Kelly Magsamen, vice president for national security and international policy at the Center for American Progress, called the decision dangerous.
“President Trump’s decision to pull out of the Iran nuclear deal is dangerous and could not come at a worse time,” Magsamen said in a news release. “At the same time his administration attempts to resolve one nuclear crisis in East Asia, President Trump has set into motion a second nuclear crisis in the Middle East by putting Iran back on the path to a nuclear weapon. Trump is also isolating the United States from its allies and making clear that the U.S. does not live up to its own agreements.”
Officials at the Center for American Progress argued that it’s important to remember the Iran nuclear deal is working and remains in the U.S. national security interest.
“There is only one reason that President Trump pulled the U.S. out of the Iran deal no matter how he tries to spin it. The sole reason is that President Obama was instrumental in the Iran nuclear deal,” resident Michelle Lieberman wrote. “Trump wants to pretend that Obama was never president of the United States. The Paris climate accord, the Iran nuclear agreement, Obamacare — anything that he had a hand in bringing into reality, Trump wants erased from our consciences.”
Obama criticized Trump’s decision to exit the Iran deal, which CNN called a pillar of Obama’s legacy on foreign policy.
“Indeed, at a time when we are all rooting for diplomacy with North Korea to succeed, walking away from the JCPOA risks losing a deal that accomplishes — with Iran — the very outcome that we are pursuing with the North Koreans,” Obama said in a statement. “That is why [Trump’s] announcement is so misguided.”
Trump also announced that he would impose new sanctions on Iran.
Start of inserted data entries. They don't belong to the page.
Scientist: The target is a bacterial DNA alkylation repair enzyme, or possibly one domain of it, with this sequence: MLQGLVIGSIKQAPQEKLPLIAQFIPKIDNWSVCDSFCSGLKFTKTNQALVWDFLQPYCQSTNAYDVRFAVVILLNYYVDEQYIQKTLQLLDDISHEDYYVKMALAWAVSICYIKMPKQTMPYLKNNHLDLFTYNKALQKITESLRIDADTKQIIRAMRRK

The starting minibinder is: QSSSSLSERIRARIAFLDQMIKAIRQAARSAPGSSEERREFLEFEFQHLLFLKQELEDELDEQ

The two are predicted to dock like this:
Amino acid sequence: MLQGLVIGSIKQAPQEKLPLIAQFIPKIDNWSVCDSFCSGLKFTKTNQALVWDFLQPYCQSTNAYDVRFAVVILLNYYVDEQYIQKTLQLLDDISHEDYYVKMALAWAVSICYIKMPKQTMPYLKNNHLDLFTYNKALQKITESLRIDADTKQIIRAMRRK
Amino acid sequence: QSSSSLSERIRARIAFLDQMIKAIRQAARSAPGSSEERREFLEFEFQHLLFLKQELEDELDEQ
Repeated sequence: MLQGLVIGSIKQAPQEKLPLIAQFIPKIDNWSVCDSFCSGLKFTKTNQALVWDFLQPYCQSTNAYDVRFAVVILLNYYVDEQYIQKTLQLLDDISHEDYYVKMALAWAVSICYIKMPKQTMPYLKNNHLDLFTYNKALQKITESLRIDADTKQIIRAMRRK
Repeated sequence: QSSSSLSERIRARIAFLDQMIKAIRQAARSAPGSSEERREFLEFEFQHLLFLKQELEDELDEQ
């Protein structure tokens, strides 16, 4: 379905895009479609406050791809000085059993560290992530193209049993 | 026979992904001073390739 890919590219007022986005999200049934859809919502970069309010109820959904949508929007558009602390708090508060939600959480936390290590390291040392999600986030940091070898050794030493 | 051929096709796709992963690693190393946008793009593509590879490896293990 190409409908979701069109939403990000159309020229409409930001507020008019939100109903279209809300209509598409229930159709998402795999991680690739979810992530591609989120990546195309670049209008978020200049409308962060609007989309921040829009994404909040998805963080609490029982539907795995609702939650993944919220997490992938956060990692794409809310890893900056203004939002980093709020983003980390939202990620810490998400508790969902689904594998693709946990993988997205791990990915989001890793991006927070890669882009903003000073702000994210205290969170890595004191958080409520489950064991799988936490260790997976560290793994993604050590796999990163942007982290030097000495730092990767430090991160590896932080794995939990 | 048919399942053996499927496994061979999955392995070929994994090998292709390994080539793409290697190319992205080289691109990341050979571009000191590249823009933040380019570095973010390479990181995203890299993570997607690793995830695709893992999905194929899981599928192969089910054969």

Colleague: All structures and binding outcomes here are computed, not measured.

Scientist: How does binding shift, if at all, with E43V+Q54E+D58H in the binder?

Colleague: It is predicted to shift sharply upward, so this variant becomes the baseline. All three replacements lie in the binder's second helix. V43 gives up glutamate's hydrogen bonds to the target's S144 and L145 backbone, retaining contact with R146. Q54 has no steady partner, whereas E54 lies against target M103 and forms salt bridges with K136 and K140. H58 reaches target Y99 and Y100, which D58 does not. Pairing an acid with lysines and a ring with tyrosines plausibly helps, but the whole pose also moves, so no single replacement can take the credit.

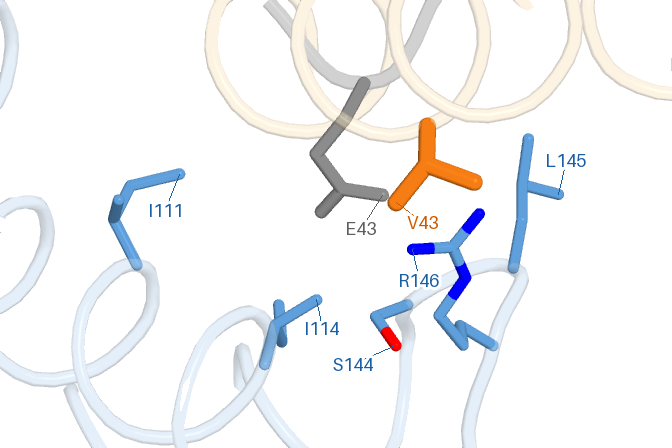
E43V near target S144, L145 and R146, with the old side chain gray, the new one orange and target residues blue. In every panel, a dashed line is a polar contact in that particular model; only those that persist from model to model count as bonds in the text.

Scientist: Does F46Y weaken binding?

In his statement defending the multiparty agreement with Iran, known as the Joint Comprehensive Plan of Action, Obama cited many who support the deal, including the United States’ European allies, and he invoked the support of Defense Secretary James Mattis, who has said it is in the interest of the U.S. to stay in the agreement.
“In a democracy, there will always be changes in policies and priorities from one Administration to the next,” Obama’s statement continued. “But the consistent flouting of agreements that our country is a party to risks eroding America’s credibility, and puts us at odds with the world’s major powers.”
The former president was joined in his disapproval of Trump’s decision by former Vice President Joe Biden and former Secretary of State John Kerry.
Biden said in a statement following Trump’s announcement that the decision is “a profound mistake” and that it would put Iran on the path to developing nuclear weapons without diplomatic recourse.
“This wholly unnecessary crisis could ultimately put the safety of our country and our fellow citizens, including thousands of men and women in uniform serving across the Middle East, at risk by setting us back on a path to war with Iran,” Biden said.
Kerry condemned the move by Trump to abandon the agreement he had helped forge.
“Trump’s announcement weakens our security, breaks America’s word, isolates us from our European allies, puts Israel at greater risk, empowers Iran’s hardliners, and reduces our global leverage to address Tehran’s misbehavior, while damaging the ability of future Administrations to make international agreements,” Kerry said.
In 2015, Iran agreed to a long-term deal on its nuclear program with the P5+1 group of world powers — the U.S., U.K., France, China, Russia and Germany. It came after years of tension over Iran’s alleged efforts to develop a nuclear weapon. Iran insisted that its nuclear program was entirely peaceful, but the international community did not believe that.
Under the accord, Iran agreed to limit its sensitive nuclear activities and allow in international inspectors in return for the lifting of crippling economic sanctions.
“The deal has verifiably prevented Iran from building a bomb and placed severe restrictions on Iranian nuclear activities in perpetuity,” Magsamen said. “This agreement does not require the United States to trust the Iranian government. On the contrary, as Secretary of Defense Jim Mattis recently noted, the agreement ‘is written almost with an assumption that Iran would try to cheat.'”
Sen. Bob Casey said he was also disappointed by Trump’s decision.
“By taking a step that violates the JCPOA, President Trump has taken a drastic step that will increase the possibility of Iran resuming its pursuit of a nuclear weapon and make it much more difficult to reach a diplomatic agreement to constrain North Korea’s nuclear program,” the Pennsylvania Democrat said.